* Exercise goal:
Begin with the line containing "A: It ranks worse.", end with the last line of the records, and retype everything in between exactly, without the pictures.
──────── Supplied data
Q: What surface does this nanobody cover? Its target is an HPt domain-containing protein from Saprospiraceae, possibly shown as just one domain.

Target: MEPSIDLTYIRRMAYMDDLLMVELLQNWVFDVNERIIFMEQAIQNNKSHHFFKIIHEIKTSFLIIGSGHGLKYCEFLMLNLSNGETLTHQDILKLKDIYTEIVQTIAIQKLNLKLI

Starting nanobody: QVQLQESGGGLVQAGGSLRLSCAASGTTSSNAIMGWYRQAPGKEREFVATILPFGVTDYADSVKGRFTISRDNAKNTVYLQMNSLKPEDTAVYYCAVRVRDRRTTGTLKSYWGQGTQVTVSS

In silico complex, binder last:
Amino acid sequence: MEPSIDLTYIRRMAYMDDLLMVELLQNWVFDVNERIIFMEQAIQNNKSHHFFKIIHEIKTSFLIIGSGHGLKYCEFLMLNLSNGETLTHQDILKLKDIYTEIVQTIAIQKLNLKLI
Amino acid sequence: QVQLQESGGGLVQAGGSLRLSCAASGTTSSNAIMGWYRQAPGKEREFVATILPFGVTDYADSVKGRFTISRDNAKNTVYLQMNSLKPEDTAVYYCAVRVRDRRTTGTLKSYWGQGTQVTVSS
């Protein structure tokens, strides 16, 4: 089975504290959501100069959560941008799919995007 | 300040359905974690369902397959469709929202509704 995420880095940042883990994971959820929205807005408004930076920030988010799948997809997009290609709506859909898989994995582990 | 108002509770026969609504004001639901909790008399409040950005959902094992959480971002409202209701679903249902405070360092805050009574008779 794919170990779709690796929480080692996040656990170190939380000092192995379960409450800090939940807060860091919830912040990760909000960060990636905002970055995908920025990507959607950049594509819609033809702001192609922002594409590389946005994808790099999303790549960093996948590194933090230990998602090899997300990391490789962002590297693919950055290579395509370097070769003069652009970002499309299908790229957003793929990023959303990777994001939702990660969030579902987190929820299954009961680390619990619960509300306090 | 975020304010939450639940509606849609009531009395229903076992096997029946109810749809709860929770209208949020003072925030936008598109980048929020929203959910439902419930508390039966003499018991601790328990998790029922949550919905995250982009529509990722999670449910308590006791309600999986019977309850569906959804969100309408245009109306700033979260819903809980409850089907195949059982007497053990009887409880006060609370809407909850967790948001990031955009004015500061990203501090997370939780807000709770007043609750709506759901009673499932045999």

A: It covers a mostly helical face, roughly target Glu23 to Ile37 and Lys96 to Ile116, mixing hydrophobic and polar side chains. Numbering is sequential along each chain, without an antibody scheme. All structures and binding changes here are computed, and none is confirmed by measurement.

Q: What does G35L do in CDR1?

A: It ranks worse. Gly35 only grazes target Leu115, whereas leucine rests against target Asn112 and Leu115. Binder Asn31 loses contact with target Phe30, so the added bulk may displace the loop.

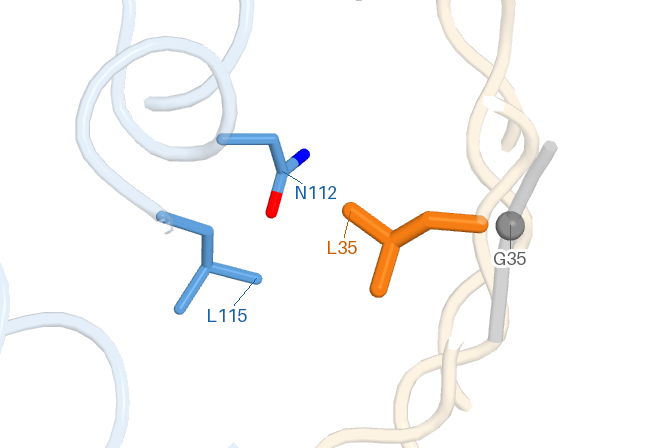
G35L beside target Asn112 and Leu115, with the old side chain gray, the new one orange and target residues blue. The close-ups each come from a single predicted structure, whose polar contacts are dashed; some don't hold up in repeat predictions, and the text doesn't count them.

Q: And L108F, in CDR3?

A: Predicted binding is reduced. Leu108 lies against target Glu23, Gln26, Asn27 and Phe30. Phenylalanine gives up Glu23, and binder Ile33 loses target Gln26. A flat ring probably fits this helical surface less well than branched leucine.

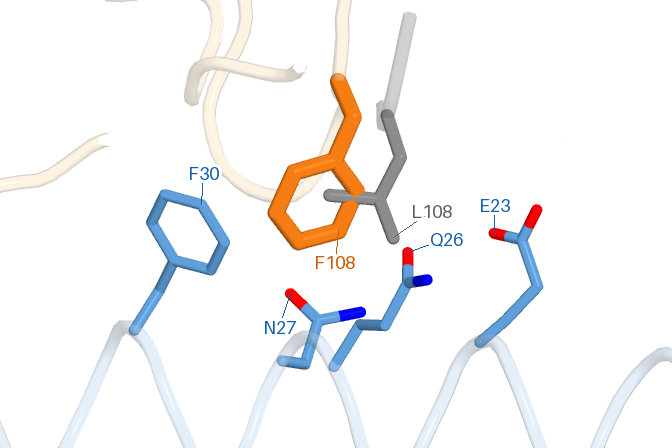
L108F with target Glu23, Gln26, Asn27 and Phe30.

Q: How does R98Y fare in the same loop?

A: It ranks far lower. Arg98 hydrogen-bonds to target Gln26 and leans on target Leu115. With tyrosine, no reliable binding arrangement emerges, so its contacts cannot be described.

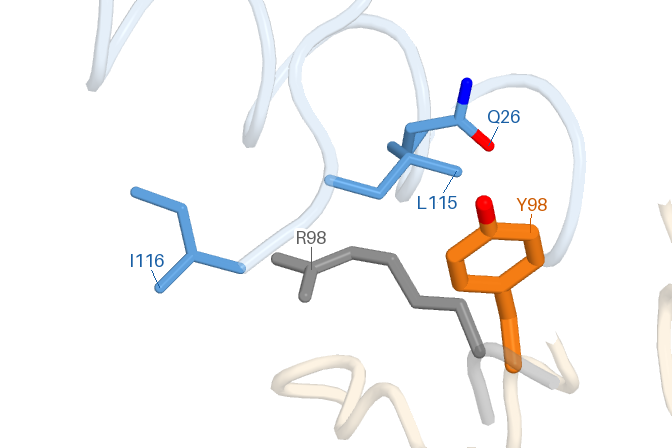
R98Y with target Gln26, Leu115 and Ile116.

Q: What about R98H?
────────────────
* Response to this task:
A: It ranks worse. Gly35 only grazes target Leu115, whereas leucine rests against target Asn112 and Leu115. Binder Asn31 loses contact with target Phe30, so the added bulk may displace the loop.

G35L beside target Asn112 and Leu115, with the old side chain gray, the new one orange and target residues blue. The close-ups each come from a single predicted structure, whose polar contacts are dashed; some don't hold up in repeat predictions, and the text doesn't count them.

Q: And L108F, in CDR3?

A: Predicted binding is reduced. Leu108 lies against target Glu23, Gln26, Asn27 and Phe30. Phenylalanine gives up Glu23, and binder Ile33 loses target Gln26. A flat ring probably fits this helical surface less well than branched leucine.

L108F with target Glu23, Gln26, Asn27 and Phe30.

Q: How does R98Y fare in the same loop?

A: It ranks far lower. Arg98 hydrogen-bonds to target Gln26 and leans on target Leu115. With tyrosine, no reliable binding arrangement emerges, so its contacts cannot be described.

R98Y with target Gln26, Leu115 and Ile116.

Q: What about R98H?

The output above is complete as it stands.